Finance
2 min read

Money Market Account

A bank account that combines features of savings and checking — usually higher interest, limited check writing, and a higher minimum balance. Insured by the FDIC up to standard limits.

How money market accounts work

A typical MMA combines features:

  • FDIC insured up to $250K (when at a bank) — same as savings accounts and checking accounts.
  • Higher interest than typical checking, often comparable to high-yield savings.
  • Limited check-writing — usually 6 transactions per month historically; loosened in recent years.
  • Debit card for some accounts.
  • Higher minimum balance required than basic checking; often $1,000-$10,000 or more.

In essence: a hybrid between checking and savings, with somewhat better yield in exchange for some transaction restrictions and higher minimums.

MMA vs. money market mutual fund

A confusing distinction:

  • Money market account — a bank deposit account. FDIC insured. Yield comparable to savings.
  • Money market mutual fund — an investment that holds short-term debt securities. NOT FDIC insured. May yield slightly higher.

Both are called "money market" but they're different products with different risk profiles. MMAs are deposits; money market funds are investments.

Why use an MMA

Reasonable use cases:

  • Higher yield than basic checking without abandoning bank-account convenience.
  • FDIC insurance for cash that needs to be available but should also earn interest.
  • Limited-transaction needs — for cash you'll only access occasionally.
  • One-stop banking — when you want all your accounts at one institution.

When alternatives are better

Other products often offer better yield or features:

  • High-yield savings account — usually similar yield without the higher minimum.
  • Money market mutual fund — may yield slightly higher; less liquid.
  • Treasury bills — direct ownership; very safe; often yield slightly more.
  • CD ladder — for cash you definitely won't need short-term.

Compare across products before settling on an MMA.

Yields

MMA yields typically:

  • Track federal funds rate with some lag.
  • Run 0.25-1.0% below Treasury bill yields.
  • Vary widely between institutions — online-only banks usually offer better yields than traditional banks.

In high-rate periods (2023-2024), MMAs and high-yield savings accounts at major online banks have offered 4-5% yields.

How yields adjust

When the Fed changes rates:

  • MMA yields adjust — usually within weeks.
  • Adjustments aren't always 1:1. Banks may absorb some changes through margin.
  • Different banks adjust at different speeds. Worth checking periodically.

In a falling-rate environment, MMA yields drop. Locking in CDs at higher yields can make sense when rates seem likely to fall.
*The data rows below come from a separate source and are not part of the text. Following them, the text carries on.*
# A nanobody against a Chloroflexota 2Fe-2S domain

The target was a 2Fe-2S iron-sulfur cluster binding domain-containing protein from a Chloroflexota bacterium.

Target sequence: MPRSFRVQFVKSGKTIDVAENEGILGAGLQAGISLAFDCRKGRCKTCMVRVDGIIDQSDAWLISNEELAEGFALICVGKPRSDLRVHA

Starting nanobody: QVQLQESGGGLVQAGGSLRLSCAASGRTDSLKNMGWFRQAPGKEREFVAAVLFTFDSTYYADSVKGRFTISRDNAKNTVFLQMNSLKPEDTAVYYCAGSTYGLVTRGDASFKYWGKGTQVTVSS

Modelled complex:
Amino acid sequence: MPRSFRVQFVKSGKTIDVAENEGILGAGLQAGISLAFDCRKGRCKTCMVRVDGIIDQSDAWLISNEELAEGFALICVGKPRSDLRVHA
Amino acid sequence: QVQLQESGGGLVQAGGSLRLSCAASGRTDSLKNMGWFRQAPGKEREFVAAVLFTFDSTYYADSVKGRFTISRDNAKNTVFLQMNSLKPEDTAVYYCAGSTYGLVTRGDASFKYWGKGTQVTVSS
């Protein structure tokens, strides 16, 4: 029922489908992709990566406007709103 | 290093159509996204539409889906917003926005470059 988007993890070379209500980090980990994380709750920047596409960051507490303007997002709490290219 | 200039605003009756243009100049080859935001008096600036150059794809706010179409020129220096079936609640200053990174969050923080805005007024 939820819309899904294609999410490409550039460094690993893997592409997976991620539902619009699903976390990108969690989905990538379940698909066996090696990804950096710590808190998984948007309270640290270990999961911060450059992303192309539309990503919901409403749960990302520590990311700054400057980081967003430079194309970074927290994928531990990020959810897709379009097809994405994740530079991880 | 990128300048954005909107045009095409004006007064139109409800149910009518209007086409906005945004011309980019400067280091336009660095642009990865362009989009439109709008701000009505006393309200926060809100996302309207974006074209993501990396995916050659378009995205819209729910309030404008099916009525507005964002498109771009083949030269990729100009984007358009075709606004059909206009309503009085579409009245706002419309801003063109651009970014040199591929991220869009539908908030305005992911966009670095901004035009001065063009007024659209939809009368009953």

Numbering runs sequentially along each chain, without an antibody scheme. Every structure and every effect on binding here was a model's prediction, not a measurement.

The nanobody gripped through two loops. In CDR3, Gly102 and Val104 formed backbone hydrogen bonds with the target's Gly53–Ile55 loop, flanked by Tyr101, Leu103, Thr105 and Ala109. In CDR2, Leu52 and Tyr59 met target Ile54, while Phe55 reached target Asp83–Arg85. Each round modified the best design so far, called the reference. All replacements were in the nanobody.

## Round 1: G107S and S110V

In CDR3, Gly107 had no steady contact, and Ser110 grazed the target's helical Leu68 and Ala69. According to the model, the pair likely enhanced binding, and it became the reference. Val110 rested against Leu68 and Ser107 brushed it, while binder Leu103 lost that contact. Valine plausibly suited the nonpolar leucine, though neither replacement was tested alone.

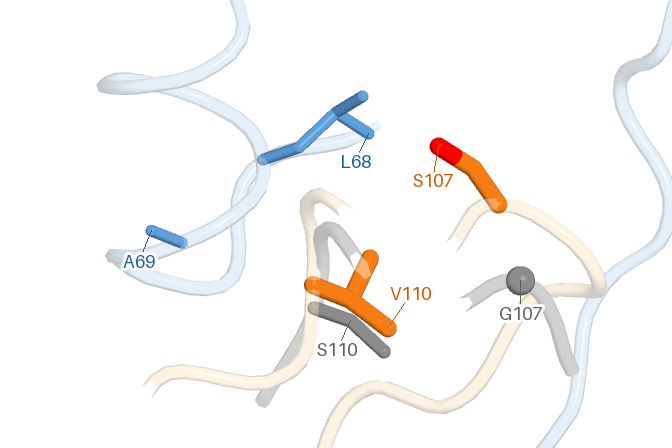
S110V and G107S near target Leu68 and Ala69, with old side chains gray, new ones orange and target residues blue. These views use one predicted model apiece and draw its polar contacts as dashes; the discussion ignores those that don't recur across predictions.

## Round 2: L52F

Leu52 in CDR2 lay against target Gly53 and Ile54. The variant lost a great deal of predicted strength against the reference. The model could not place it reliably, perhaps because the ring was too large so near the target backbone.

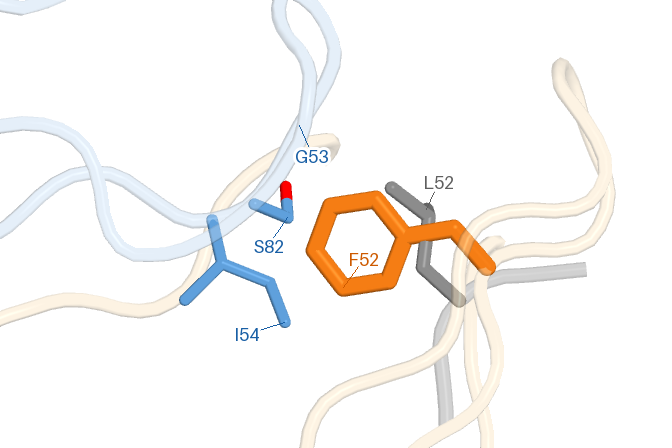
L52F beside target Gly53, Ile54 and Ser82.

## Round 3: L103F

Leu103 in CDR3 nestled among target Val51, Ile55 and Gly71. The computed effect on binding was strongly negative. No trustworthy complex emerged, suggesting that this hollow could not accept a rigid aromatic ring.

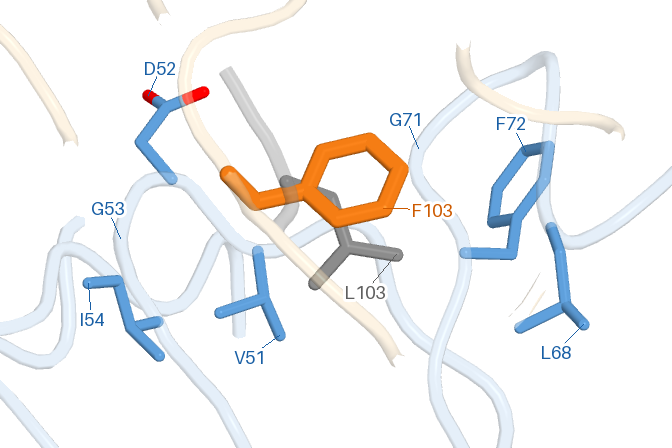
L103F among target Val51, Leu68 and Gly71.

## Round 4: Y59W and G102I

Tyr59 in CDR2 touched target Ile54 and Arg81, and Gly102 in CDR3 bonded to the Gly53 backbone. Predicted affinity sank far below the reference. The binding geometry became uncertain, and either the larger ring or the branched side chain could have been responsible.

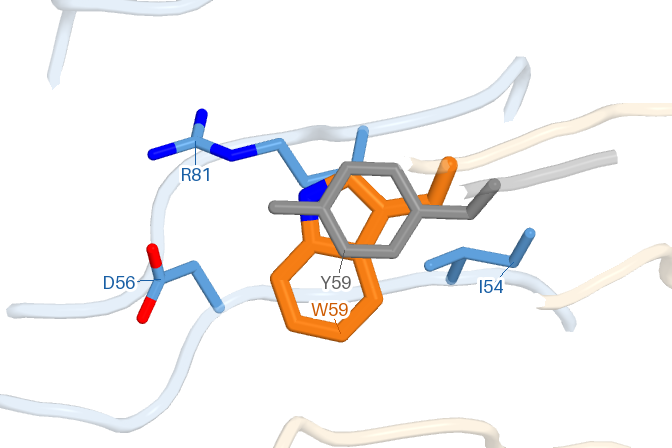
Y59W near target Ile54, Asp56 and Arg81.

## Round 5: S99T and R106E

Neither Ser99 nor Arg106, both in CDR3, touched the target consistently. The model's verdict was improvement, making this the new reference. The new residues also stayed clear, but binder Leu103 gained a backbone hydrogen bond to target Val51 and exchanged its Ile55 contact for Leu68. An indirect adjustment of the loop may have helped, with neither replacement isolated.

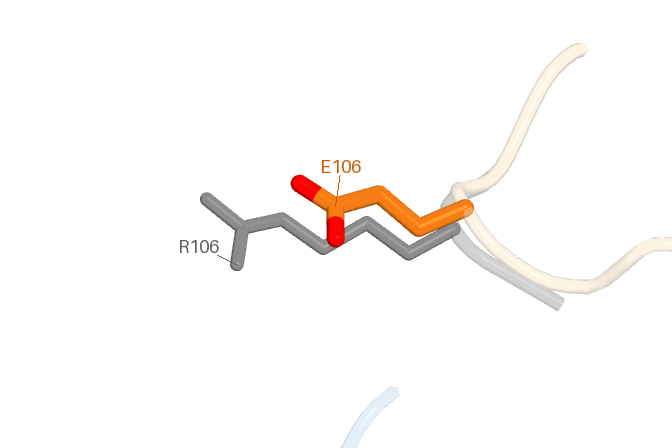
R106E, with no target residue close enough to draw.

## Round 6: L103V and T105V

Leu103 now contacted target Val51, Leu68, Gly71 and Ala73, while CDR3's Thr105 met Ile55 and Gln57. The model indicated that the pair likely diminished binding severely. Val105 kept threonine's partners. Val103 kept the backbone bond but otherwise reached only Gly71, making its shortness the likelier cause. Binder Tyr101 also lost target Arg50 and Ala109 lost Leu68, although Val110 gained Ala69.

What individuals should know

A few practical considerations:

  • Compare yields across institutions. The difference between a bad and good MMA can be hundreds of dollars per year.
  • Watch fees. Some MMAs have monthly fees waivable with minimum balance; others don't.
  • Consider the alternatives. High-yield savings often offers similar yield with lower minimum balance.
  • Don't keep too much. MMAs are for moderate-term cash; long-term money should typically be invested.

For most people, the choice between MMA and high-yield savings is mostly about minimum balance preferences and bank relationships. Both work fine for parking cash you'll need within a few months to a couple years.